Begin at the line containing "The following step" in the records below, end at the line containing "VH Pro101Gly among", and retype each line in that span exactly. No other line and no image should appear.

*EXERCISE MATERIALS*.
*** Block opens ***

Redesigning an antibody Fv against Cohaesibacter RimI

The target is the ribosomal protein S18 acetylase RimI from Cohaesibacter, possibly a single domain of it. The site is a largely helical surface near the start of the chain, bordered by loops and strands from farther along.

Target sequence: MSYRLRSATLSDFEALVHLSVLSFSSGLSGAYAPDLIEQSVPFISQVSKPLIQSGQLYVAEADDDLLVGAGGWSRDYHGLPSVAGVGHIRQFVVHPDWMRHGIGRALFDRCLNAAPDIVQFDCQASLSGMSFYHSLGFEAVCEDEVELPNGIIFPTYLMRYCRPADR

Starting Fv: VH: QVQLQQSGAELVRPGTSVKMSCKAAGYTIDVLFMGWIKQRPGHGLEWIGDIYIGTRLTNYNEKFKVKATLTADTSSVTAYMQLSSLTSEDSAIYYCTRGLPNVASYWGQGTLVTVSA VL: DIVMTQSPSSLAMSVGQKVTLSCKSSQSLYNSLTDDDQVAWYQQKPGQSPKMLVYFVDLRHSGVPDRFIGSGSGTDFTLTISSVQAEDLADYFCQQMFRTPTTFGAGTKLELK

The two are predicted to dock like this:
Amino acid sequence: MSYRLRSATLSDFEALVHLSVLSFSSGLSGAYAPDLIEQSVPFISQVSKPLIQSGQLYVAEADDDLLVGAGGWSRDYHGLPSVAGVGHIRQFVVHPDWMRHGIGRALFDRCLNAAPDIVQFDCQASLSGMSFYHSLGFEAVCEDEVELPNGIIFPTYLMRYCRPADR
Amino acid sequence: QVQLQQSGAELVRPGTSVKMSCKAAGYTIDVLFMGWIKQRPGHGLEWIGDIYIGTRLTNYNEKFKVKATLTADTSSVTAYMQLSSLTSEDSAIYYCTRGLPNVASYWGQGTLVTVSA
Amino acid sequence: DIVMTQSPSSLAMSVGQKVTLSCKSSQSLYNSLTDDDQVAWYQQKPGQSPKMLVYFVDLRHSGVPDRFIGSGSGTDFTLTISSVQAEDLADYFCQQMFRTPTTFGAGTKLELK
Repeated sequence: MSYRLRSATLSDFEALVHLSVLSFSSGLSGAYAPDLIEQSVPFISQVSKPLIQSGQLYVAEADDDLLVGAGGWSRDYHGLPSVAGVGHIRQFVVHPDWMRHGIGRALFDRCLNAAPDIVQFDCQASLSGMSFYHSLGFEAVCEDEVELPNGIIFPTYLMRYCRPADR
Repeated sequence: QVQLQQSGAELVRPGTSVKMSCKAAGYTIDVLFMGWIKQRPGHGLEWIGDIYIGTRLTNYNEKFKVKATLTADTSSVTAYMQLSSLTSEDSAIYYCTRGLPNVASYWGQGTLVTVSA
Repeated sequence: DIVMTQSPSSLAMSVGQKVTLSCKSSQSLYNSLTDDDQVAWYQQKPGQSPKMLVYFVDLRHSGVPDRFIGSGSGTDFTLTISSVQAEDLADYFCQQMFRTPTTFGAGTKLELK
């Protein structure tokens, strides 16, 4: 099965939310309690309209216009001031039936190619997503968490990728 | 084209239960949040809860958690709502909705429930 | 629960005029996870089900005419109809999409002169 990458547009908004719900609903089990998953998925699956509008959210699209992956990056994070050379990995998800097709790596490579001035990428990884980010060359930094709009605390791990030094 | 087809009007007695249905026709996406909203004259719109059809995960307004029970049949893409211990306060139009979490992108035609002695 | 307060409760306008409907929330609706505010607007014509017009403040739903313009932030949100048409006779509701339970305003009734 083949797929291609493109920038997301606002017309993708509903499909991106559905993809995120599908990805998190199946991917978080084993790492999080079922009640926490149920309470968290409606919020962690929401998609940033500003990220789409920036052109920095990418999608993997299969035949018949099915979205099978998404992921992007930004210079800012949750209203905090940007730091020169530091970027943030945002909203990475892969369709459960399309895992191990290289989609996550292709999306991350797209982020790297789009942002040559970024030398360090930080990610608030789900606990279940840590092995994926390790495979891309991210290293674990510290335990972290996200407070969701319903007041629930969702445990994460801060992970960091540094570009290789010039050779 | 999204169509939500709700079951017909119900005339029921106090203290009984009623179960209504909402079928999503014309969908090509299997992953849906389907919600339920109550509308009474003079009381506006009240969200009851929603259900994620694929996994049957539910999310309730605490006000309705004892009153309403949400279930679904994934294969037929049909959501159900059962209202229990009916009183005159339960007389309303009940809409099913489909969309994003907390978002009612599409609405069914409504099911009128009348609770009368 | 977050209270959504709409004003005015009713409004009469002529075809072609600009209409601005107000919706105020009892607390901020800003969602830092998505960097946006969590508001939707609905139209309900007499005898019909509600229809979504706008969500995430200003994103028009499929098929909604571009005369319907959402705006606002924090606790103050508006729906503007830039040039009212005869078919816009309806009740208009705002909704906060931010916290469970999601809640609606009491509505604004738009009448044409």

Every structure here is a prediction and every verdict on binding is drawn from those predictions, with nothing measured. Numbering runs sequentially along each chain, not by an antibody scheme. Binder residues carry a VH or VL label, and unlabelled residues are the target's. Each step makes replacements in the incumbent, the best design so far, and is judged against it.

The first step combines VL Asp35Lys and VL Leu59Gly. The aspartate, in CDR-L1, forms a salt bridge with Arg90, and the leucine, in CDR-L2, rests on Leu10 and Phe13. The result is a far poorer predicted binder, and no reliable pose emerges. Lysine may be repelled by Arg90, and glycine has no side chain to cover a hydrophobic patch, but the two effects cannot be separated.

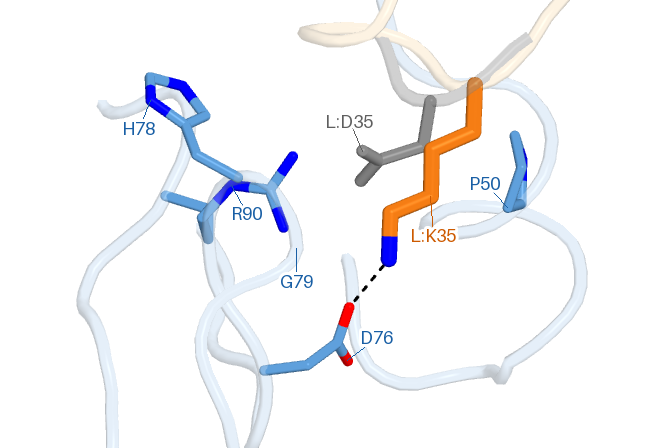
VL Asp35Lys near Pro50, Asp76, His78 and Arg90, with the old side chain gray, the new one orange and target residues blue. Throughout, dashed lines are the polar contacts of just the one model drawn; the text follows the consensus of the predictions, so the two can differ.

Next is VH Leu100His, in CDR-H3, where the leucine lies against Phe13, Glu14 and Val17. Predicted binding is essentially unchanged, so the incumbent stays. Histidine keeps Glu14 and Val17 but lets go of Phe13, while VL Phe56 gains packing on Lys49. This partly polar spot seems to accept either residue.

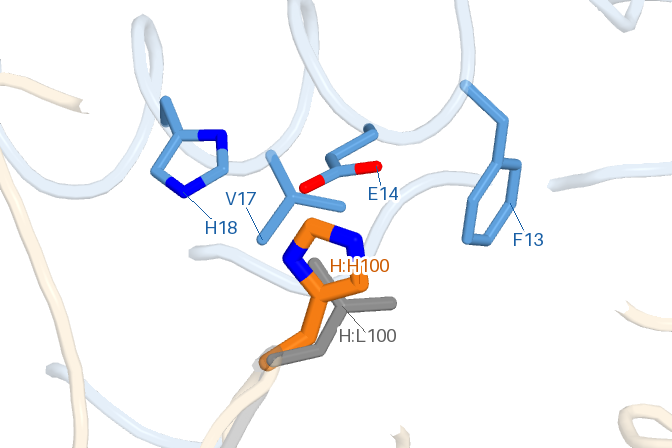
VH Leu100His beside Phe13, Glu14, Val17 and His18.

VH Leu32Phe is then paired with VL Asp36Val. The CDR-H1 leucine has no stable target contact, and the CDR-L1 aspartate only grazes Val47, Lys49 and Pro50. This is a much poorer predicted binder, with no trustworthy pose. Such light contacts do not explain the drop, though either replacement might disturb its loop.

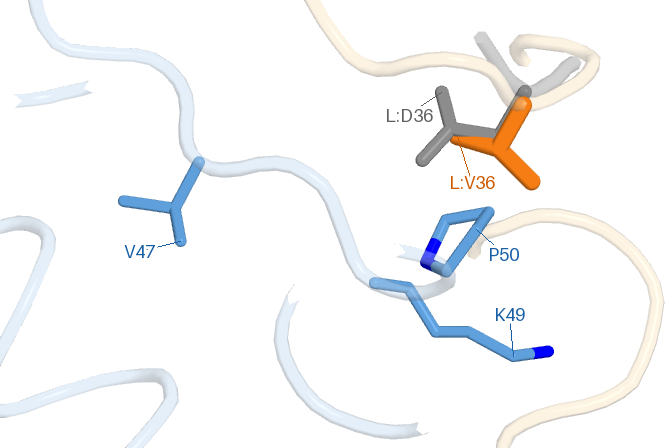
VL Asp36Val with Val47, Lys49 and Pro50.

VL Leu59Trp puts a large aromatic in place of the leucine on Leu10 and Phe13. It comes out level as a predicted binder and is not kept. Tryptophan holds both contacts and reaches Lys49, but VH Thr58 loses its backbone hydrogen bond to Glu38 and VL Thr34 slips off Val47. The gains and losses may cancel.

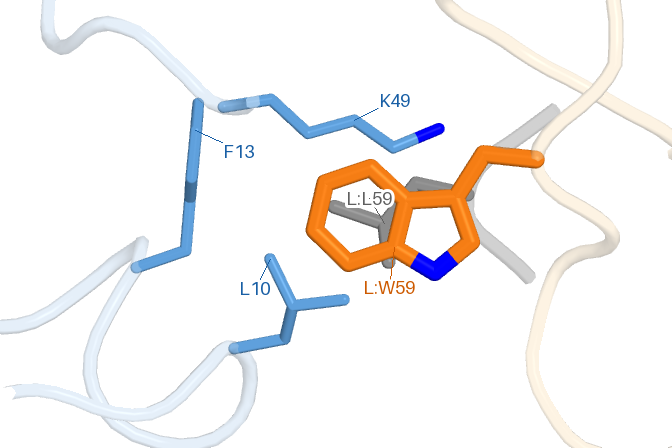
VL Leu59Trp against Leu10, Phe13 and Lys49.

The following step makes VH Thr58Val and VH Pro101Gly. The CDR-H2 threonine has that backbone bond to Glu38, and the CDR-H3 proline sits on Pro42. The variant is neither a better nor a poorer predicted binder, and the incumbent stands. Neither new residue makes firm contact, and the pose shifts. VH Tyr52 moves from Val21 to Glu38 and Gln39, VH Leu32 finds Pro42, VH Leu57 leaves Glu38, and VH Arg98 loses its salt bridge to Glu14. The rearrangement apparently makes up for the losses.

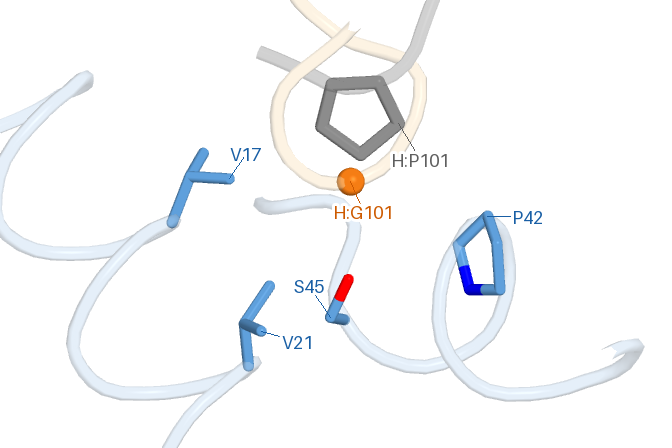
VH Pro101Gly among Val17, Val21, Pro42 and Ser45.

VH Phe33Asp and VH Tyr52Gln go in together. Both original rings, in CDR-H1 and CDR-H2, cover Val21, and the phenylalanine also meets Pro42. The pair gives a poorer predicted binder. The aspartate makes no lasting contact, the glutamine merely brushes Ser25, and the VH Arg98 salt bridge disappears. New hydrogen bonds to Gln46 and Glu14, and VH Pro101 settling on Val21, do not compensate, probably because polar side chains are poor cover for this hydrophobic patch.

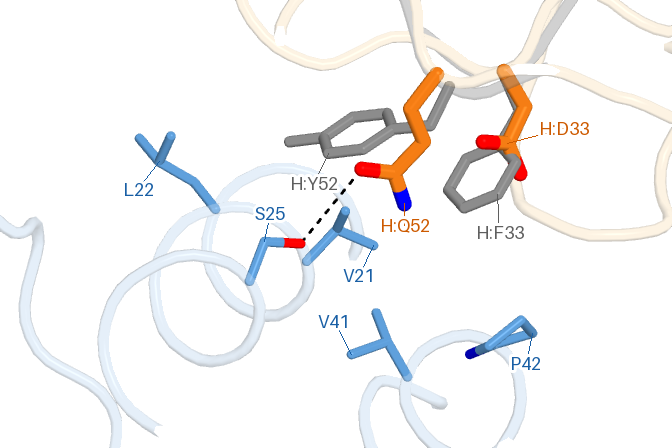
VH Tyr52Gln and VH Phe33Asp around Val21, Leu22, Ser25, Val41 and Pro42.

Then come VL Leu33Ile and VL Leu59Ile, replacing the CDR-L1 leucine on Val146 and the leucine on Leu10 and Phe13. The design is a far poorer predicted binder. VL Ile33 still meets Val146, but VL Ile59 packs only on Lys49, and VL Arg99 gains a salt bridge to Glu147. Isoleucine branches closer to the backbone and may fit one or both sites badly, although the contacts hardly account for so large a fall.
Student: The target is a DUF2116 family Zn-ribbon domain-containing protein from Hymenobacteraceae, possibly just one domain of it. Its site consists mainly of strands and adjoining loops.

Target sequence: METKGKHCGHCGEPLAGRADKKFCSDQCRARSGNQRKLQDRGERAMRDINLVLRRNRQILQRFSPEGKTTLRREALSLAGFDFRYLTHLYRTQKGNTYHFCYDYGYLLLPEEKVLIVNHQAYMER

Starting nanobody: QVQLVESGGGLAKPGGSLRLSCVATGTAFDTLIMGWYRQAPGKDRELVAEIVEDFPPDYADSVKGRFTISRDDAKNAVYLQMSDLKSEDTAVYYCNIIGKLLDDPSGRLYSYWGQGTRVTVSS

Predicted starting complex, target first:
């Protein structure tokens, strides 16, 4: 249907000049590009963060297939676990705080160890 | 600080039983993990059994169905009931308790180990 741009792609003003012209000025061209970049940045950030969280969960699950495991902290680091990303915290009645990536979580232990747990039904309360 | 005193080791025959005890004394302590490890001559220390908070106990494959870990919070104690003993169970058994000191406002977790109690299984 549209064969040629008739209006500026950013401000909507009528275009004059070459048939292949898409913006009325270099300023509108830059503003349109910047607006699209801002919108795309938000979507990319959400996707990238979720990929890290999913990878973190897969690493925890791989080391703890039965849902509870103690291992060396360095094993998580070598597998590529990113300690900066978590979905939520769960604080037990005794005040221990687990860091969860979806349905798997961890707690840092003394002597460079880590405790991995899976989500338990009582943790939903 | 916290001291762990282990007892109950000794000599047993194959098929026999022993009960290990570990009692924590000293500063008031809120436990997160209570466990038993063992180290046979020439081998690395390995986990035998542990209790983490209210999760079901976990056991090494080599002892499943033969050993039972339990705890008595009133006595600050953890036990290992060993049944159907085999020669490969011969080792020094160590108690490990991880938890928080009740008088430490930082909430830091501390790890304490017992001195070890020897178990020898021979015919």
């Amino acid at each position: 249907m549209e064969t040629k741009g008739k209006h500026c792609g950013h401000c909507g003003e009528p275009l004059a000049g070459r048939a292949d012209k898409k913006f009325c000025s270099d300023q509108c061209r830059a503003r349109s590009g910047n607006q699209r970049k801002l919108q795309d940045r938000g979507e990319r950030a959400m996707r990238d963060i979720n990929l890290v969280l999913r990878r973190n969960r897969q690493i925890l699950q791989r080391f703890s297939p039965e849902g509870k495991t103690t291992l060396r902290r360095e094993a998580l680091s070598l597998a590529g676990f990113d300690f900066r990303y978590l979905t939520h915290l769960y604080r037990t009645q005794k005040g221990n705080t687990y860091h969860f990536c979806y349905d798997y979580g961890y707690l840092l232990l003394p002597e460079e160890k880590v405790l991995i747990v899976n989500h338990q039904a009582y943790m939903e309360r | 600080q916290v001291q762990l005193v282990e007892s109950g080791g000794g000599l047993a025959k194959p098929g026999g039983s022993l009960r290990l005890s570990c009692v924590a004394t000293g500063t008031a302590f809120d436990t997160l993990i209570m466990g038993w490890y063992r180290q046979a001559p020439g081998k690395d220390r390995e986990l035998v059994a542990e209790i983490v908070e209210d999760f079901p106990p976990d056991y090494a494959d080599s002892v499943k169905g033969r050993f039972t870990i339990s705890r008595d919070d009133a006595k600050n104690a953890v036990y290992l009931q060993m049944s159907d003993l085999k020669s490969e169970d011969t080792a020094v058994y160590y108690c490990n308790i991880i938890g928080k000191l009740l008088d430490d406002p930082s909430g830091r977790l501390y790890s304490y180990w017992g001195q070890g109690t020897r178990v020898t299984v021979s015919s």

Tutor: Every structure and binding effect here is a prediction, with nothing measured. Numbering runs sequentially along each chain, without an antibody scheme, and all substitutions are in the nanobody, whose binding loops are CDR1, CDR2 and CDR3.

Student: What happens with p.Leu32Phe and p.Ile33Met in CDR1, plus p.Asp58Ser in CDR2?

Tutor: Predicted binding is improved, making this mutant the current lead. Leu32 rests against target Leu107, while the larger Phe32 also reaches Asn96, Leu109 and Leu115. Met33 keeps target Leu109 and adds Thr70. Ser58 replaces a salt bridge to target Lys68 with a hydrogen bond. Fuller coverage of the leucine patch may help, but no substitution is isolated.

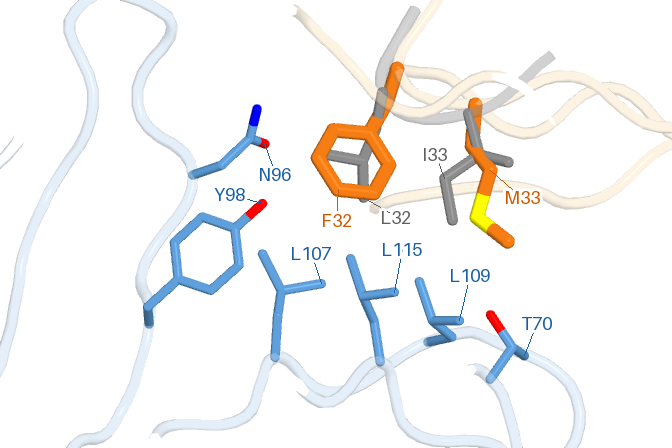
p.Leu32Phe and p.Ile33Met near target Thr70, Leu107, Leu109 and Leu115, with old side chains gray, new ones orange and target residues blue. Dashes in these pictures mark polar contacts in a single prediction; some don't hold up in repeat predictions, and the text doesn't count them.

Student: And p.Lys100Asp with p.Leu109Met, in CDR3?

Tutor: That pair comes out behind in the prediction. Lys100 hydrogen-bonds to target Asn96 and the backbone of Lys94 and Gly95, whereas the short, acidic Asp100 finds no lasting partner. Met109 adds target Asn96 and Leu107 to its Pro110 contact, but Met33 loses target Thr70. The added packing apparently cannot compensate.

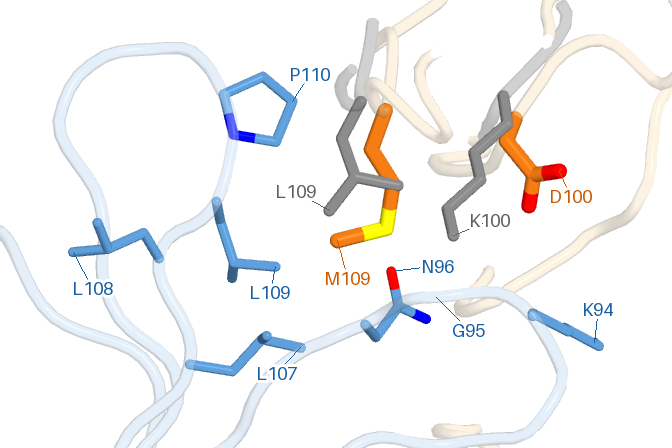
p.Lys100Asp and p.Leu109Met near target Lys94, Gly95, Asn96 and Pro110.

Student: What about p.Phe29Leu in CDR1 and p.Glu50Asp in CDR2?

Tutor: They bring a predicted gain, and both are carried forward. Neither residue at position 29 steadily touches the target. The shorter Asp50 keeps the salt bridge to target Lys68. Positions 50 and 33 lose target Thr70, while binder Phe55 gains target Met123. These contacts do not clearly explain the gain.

*** Block closes ***

*THE ANSWER*.
The following step makes VH Thr58Val and VH Pro101Gly. The CDR-H2 threonine has that backbone bond to Glu38, and the CDR-H3 proline sits on Pro42. The variant is neither a better nor a poorer predicted binder, and the incumbent stands. Neither new residue makes firm contact, and the pose shifts. VH Tyr52 moves from Val21 to Glu38 and Gln39, VH Leu32 finds Pro42, VH Leu57 leaves Glu38, and VH Arg98 loses its salt bridge to Glu14. The rearrangement apparently makes up for the losses.

VH Pro101Gly among Val17, Val21, Pro42 and Ser45.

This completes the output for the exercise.